▸ **What you are asked to do**: Quote the records beneath, complete and exact. Leave out images.

(Input)

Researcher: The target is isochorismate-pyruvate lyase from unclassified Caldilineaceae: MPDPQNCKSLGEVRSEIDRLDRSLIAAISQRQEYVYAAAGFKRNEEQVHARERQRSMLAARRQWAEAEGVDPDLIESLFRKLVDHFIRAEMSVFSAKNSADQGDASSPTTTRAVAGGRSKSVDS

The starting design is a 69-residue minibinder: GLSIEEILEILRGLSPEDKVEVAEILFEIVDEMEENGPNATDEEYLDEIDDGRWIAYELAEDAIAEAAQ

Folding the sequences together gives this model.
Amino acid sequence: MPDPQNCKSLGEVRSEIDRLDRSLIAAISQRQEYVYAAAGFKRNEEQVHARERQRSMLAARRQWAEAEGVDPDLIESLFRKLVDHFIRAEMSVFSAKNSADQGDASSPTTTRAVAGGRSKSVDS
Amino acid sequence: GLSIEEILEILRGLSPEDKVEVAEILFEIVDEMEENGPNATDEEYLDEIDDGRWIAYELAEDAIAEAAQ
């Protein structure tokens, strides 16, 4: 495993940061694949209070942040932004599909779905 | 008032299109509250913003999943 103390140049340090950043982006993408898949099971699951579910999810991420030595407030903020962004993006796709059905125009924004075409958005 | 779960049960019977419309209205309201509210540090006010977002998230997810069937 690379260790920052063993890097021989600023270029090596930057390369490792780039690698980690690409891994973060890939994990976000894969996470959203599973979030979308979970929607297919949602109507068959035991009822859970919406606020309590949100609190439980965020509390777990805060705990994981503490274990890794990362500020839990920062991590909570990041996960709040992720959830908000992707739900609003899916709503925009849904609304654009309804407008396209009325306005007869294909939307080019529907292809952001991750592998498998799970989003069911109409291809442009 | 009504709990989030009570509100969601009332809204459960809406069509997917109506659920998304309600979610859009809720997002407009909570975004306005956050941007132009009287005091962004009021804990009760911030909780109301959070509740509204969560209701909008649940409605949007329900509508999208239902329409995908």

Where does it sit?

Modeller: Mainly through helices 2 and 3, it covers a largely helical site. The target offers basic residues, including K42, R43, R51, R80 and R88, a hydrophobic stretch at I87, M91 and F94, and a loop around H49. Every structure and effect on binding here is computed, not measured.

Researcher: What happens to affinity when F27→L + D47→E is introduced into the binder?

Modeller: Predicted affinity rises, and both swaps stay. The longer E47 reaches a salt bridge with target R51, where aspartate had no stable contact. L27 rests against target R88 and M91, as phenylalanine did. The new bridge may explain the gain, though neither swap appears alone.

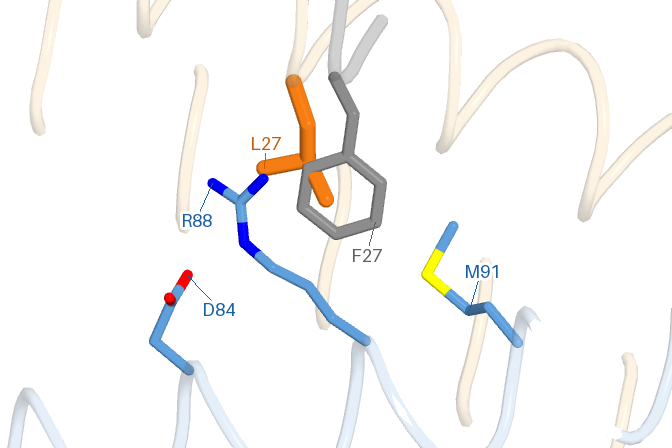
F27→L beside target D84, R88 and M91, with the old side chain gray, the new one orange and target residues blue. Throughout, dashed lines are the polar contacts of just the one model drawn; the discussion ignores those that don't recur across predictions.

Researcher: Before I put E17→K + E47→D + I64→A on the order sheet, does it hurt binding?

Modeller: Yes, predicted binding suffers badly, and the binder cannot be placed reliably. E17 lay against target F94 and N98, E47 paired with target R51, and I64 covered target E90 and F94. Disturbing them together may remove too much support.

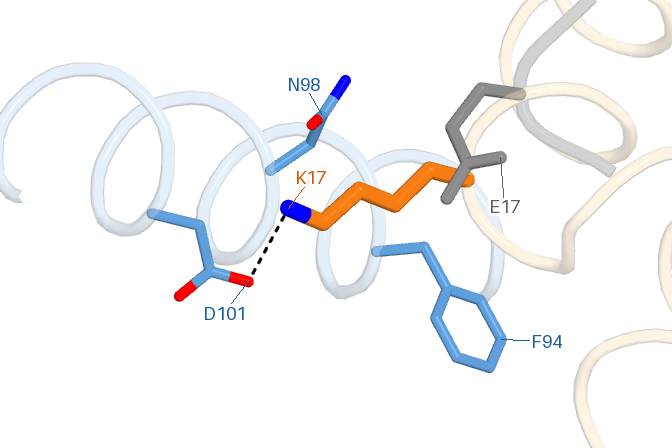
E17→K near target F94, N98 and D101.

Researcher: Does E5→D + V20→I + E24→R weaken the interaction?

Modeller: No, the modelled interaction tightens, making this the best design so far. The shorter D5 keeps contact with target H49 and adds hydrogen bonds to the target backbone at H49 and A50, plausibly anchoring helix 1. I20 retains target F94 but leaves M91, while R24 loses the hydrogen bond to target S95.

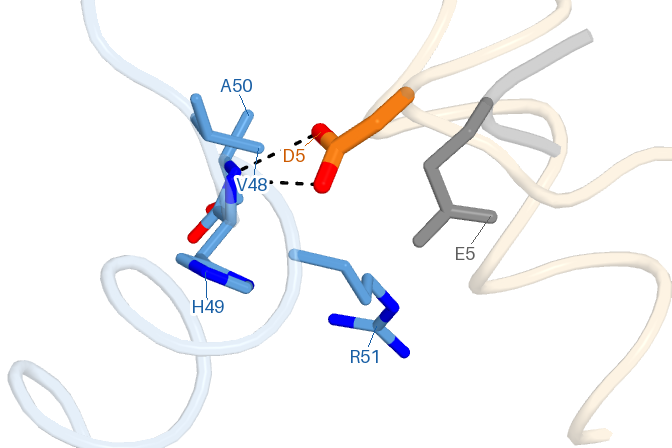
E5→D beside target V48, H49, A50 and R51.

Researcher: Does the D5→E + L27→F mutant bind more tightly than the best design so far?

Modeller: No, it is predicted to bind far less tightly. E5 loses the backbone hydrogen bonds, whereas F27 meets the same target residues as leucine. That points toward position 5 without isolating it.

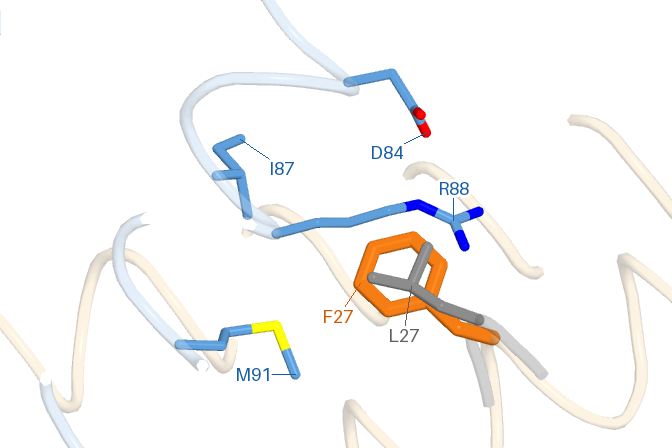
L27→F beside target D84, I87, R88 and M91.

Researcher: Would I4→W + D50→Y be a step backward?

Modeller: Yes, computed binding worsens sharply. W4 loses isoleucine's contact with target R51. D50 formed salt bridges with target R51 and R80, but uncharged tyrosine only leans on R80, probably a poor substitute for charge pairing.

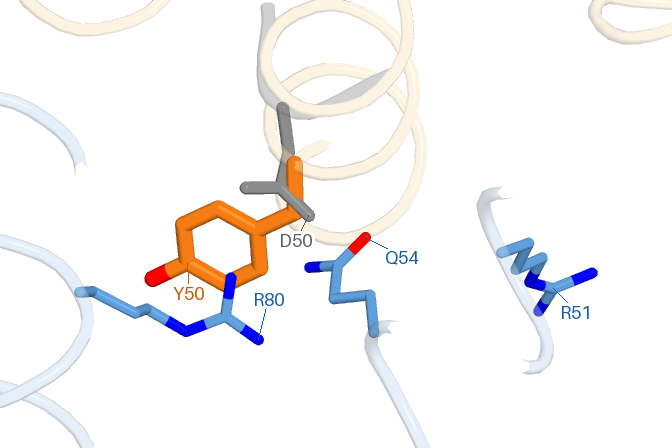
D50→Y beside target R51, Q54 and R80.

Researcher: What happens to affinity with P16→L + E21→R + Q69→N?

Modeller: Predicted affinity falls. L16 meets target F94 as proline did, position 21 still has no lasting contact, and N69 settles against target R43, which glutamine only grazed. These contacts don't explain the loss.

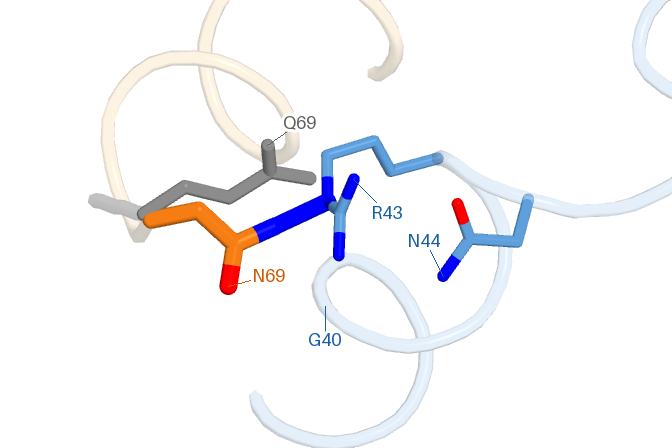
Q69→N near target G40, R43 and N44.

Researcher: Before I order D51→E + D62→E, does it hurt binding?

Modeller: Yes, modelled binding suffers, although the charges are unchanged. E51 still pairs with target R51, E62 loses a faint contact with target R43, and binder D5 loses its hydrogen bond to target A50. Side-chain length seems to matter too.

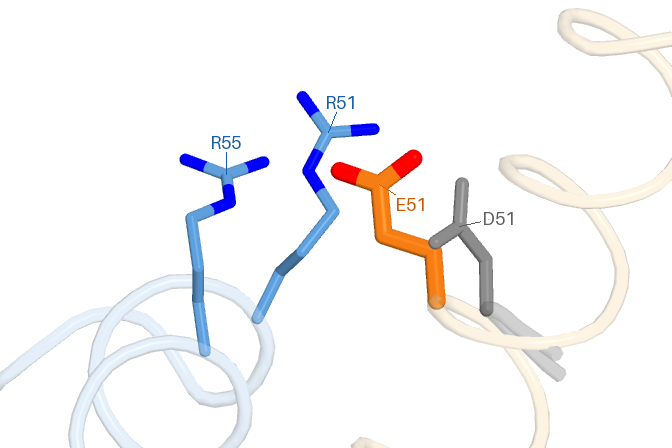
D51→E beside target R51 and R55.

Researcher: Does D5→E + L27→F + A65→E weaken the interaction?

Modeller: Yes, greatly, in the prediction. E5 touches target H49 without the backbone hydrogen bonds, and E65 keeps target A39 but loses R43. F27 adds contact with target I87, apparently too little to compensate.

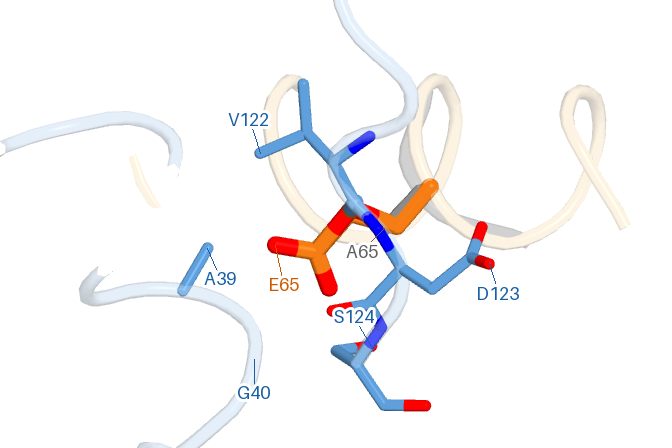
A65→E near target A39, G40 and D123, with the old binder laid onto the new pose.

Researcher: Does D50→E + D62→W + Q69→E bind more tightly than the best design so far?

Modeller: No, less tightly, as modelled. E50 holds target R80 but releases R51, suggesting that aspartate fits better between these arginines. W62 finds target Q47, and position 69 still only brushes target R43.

(End Input)

▸ **Solved problem**:
Researcher: The target is isochorismate-pyruvate lyase from unclassified Caldilineaceae: MPDPQNCKSLGEVRSEIDRLDRSLIAAISQRQEYVYAAAGFKRNEEQVHARERQRSMLAARRQWAEAEGVDPDLIESLFRKLVDHFIRAEMSVFSAKNSADQGDASSPTTTRAVAGGRSKSVDS

The starting design is a 69-residue minibinder: GLSIEEILEILRGLSPEDKVEVAEILFEIVDEMEENGPNATDEEYLDEIDDGRWIAYELAEDAIAEAAQ

Folding the sequences together gives this model.
Amino acid sequence: MPDPQNCKSLGEVRSEIDRLDRSLIAAISQRQEYVYAAAGFKRNEEQVHARERQRSMLAARRQWAEAEGVDPDLIESLFRKLVDHFIRAEMSVFSAKNSADQGDASSPTTTRAVAGGRSKSVDS
Amino acid sequence: GLSIEEILEILRGLSPEDKVEVAEILFEIVDEMEENGPNATDEEYLDEIDDGRWIAYELAEDAIAEAAQ
């Protein structure tokens, strides 16, 4: 495993940061694949209070942040932004599909779905 | 008032299109509250913003999943 103390140049340090950043982006993408898949099971699951579910999810991420030595407030903020962004993006796709059905125009924004075409958005 | 779960049960019977419309209205309201509210540090006010977002998230997810069937 690379260790920052063993890097021989600023270029090596930057390369490792780039690698980690690409891994973060890939994990976000894969996470959203599973979030979308979970929607297919949602109507068959035991009822859970919406606020309590949100609190439980965020509390777990805060705990994981503490274990890794990362500020839990920062991590909570990041996960709040992720959830908000992707739900609003899916709503925009849904609304654009309804407008396209009325306005007869294909939307080019529907292809952001991750592998498998799970989003069911109409291809442009 | 009504709990989030009570509100969601009332809204459960809406069509997917109506659920998304309600979610859009809720997002407009909570975004306005956050941007132009009287005091962004009021804990009760911030909780109301959070509740509204969560209701909008649940409605949007329900509508999208239902329409995908």

Where does it sit?

Modeller: Mainly through helices 2 and 3, it covers a largely helical site. The target offers basic residues, including K42, R43, R51, R80 and R88, a hydrophobic stretch at I87, M91 and F94, and a loop around H49. Every structure and effect on binding here is computed, not measured.

Researcher: What happens to affinity when F27→L + D47→E is introduced into the binder?

Modeller: Predicted affinity rises, and both swaps stay. The longer E47 reaches a salt bridge with target R51, where aspartate had no stable contact. L27 rests against target R88 and M91, as phenylalanine did. The new bridge may explain the gain, though neither swap appears alone.

F27→L beside target D84, R88 and M91, with the old side chain gray, the new one orange and target residues blue. Throughout, dashed lines are the polar contacts of just the one model drawn; the discussion ignores those that don't recur across predictions.

Researcher: Before I put E17→K + E47→D + I64→A on the order sheet, does it hurt binding?

Modeller: Yes, predicted binding suffers badly, and the binder cannot be placed reliably. E17 lay against target F94 and N98, E47 paired with target R51, and I64 covered target E90 and F94. Disturbing them together may remove too much support.

E17→K near target F94, N98 and D101.

Researcher: Does E5→D + V20→I + E24→R weaken the interaction?

Modeller: No, the modelled interaction tightens, making this the best design so far. The shorter D5 keeps contact with target H49 and adds hydrogen bonds to the target backbone at H49 and A50, plausibly anchoring helix 1. I20 retains target F94 but leaves M91, while R24 loses the hydrogen bond to target S95.

E5→D beside target V48, H49, A50 and R51.

Researcher: Does the D5→E + L27→F mutant bind more tightly than the best design so far?

Modeller: No, it is predicted to bind far less tightly. E5 loses the backbone hydrogen bonds, whereas F27 meets the same target residues as leucine. That points toward position 5 without isolating it.

L27→F beside target D84, I87, R88 and M91.

Researcher: Would I4→W + D50→Y be a step backward?

Modeller: Yes, computed binding worsens sharply. W4 loses isoleucine's contact with target R51. D50 formed salt bridges with target R51 and R80, but uncharged tyrosine only leans on R80, probably a poor substitute for charge pairing.

D50→Y beside target R51, Q54 and R80.

Researcher: What happens to affinity with P16→L + E21→R + Q69→N?

Modeller: Predicted affinity falls. L16 meets target F94 as proline did, position 21 still has no lasting contact, and N69 settles against target R43, which glutamine only grazed. These contacts don't explain the loss.

Q69→N near target G40, R43 and N44.

Researcher: Before I order D51→E + D62→E, does it hurt binding?

Modeller: Yes, modelled binding suffers, although the charges are unchanged. E51 still pairs with target R51, E62 loses a faint contact with target R43, and binder D5 loses its hydrogen bond to target A50. Side-chain length seems to matter too.

D51→E beside target R51 and R55.

Researcher: Does D5→E + L27→F + A65→E weaken the interaction?

Modeller: Yes, greatly, in the prediction. E5 touches target H49 without the backbone hydrogen bonds, and E65 keeps target A39 but loses R43. F27 adds contact with target I87, apparently too little to compensate.

A65→E near target A39, G40 and D123, with the old binder laid onto the new pose.

Researcher: Does D50→E + D62→W + Q69→E bind more tightly than the best design so far?

Modeller: No, less tightly, as modelled. E50 holds target R80 but releases R51, suggesting that aspartate fits better between these arginines. W62 finds target Q47, and position 69 still only brushes target R43.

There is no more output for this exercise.